Most things are hard until you get them. But that's especially true in Maths. From elementary school to university until the necessary neurons in your head connect every problem seems daunting at first. But once you see what the actual problem is, once you see what tricks can be used they become trivial to solve.
Chemistry was worse than math for me. Somehow they expected you to remember a variation of a formula from way far back, and understand that you could now use a different notation system to derive another, third formula from a new formula that you had just learned... but didn't explain that and just threw that new third formula (with entirely different units/inputs) at you and it always was a slog to go track down how it all went together because the mental concepts just didn't flow. I don't even remember the name of the textbook or the professor of the class, but I still remember those stupid blue boxes in the textbook where mental mindfuck took place.
Old joke.
Professor writes a formula on the blackboard.

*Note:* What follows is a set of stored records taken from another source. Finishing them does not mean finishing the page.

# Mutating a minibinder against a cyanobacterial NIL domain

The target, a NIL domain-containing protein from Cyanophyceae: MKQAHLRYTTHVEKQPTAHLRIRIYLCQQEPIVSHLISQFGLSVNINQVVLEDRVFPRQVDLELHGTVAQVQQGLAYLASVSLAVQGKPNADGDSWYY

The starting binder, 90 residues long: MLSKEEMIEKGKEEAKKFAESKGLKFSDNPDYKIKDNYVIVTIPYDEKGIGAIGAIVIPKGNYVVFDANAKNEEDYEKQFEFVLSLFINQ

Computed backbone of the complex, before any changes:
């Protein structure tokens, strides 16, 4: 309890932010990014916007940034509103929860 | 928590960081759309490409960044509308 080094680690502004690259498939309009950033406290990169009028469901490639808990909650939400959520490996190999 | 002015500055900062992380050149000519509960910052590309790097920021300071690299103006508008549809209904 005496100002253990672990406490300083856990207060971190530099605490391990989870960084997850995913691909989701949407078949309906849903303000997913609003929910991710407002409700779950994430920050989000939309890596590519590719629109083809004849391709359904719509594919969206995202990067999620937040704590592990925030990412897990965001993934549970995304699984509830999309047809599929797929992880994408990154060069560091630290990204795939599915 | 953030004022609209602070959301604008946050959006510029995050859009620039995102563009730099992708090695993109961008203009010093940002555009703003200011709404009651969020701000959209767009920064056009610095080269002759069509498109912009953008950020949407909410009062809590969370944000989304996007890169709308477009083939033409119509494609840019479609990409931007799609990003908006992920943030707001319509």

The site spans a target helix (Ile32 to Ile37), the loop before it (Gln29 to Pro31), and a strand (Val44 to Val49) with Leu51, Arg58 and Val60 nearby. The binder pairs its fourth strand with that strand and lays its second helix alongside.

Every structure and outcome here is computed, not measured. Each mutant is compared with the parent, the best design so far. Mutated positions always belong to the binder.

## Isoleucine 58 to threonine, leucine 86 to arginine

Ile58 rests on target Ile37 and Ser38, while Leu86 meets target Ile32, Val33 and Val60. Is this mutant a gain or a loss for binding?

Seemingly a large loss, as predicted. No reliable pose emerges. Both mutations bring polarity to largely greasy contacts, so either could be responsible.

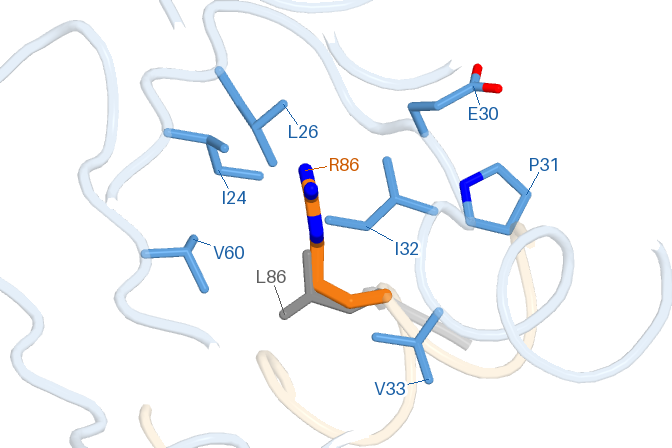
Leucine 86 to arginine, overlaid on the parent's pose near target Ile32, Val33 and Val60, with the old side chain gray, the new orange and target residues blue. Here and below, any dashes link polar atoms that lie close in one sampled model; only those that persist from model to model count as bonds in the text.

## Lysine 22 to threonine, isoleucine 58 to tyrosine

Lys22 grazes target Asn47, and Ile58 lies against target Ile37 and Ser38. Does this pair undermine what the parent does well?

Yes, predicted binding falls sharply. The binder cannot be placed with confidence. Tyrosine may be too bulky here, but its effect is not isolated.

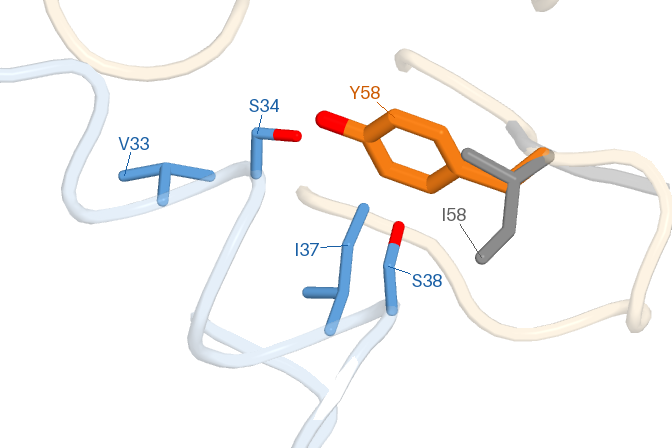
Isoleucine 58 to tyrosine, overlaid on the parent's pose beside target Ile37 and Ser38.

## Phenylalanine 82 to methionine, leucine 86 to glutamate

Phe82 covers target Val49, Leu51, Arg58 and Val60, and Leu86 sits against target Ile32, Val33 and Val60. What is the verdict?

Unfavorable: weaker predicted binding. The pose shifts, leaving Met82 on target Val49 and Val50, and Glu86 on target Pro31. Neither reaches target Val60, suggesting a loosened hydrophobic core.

He says "Obviously, this is..." Then he stops, looks at the formula and rushes out of the room.
The next day class resumes. the professor walks in with a big smile on his face.

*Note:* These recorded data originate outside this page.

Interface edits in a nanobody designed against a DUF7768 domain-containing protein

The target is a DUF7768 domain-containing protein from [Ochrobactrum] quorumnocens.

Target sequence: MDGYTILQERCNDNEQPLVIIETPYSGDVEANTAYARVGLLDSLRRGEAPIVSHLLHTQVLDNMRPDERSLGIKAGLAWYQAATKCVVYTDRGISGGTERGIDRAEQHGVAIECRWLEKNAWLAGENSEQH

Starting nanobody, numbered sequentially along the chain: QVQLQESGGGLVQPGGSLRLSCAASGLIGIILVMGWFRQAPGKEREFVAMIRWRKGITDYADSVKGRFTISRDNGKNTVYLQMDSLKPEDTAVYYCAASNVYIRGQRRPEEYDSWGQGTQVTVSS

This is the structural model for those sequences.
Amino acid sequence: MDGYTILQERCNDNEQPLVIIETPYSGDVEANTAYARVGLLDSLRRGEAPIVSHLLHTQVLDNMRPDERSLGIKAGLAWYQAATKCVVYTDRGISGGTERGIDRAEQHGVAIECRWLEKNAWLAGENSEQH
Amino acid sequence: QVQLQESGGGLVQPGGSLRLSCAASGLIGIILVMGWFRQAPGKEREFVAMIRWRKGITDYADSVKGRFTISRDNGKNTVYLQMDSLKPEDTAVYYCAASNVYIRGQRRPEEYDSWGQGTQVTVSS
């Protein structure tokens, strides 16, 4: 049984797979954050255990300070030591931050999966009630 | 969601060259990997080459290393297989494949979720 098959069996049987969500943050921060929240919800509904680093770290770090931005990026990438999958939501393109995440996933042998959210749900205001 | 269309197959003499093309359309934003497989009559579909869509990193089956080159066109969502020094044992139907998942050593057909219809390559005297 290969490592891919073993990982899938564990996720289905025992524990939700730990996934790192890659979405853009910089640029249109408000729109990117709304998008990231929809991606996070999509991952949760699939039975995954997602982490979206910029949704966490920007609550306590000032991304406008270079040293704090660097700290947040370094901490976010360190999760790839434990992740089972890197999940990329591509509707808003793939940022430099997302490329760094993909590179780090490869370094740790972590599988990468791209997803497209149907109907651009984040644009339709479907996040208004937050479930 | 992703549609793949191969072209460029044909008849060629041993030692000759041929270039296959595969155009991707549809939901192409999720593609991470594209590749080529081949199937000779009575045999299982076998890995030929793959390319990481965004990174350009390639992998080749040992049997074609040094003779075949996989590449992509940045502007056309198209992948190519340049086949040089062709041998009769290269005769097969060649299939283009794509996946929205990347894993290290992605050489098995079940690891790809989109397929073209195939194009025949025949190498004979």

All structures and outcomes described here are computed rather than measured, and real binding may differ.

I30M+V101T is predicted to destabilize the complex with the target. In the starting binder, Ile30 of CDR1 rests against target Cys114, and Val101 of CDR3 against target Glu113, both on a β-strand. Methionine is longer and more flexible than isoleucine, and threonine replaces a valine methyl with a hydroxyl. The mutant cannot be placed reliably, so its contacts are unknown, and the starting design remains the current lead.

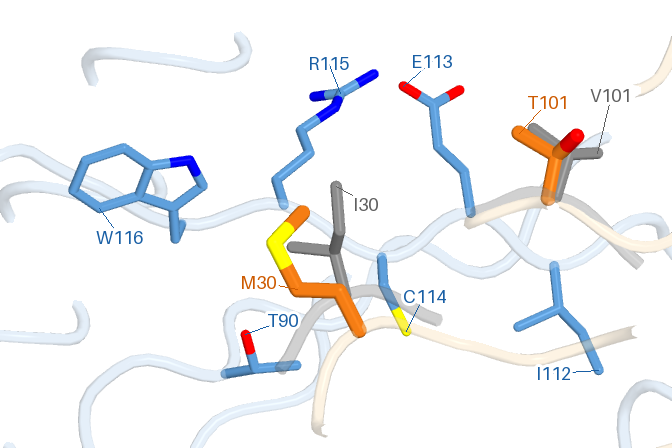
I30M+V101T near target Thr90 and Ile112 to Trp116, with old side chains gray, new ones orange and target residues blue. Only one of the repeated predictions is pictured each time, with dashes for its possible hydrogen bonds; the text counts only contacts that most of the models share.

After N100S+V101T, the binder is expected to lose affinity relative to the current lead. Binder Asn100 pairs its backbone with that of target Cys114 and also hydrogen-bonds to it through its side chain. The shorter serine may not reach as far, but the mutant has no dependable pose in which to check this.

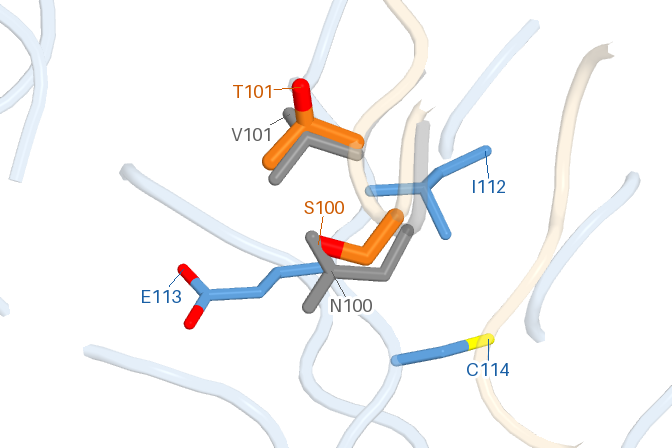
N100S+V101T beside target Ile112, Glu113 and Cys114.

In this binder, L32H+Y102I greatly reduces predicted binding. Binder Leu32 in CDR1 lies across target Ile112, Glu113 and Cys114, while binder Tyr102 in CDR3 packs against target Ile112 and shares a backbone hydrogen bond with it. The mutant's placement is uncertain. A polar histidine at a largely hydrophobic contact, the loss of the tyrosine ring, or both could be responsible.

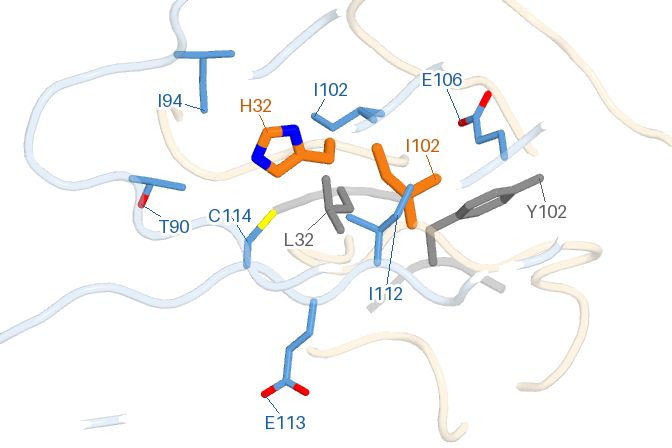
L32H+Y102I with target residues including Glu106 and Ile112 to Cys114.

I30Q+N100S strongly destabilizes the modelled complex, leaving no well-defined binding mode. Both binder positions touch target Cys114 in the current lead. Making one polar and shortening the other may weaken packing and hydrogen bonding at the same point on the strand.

"I was correct. It is obvious!"
I'm too stupid for this
Obviously....
That one is "evidently". It wasn't obvious until you tried.
… obviously /s
that's how athletes talk in interviews to avoid saying anything
Ah favorite words of professors everywhere
"obviously"
"simply"
"trivially"
I had a linear algebra professor who did that all the time. Never did figure out what an eigenvector is not why I would want 14 ways of finding one. Brilliant man, terrible teacher.
When you multiply a matrix and a vector, you get a new vector. An eigenvector of a matrix means the output and input vectors are pointing in the same direction.
These are important for various real-world applications, but more explanation would probably have to be context specific.
So... Like to find the optimal impact angle to send an object towards a target?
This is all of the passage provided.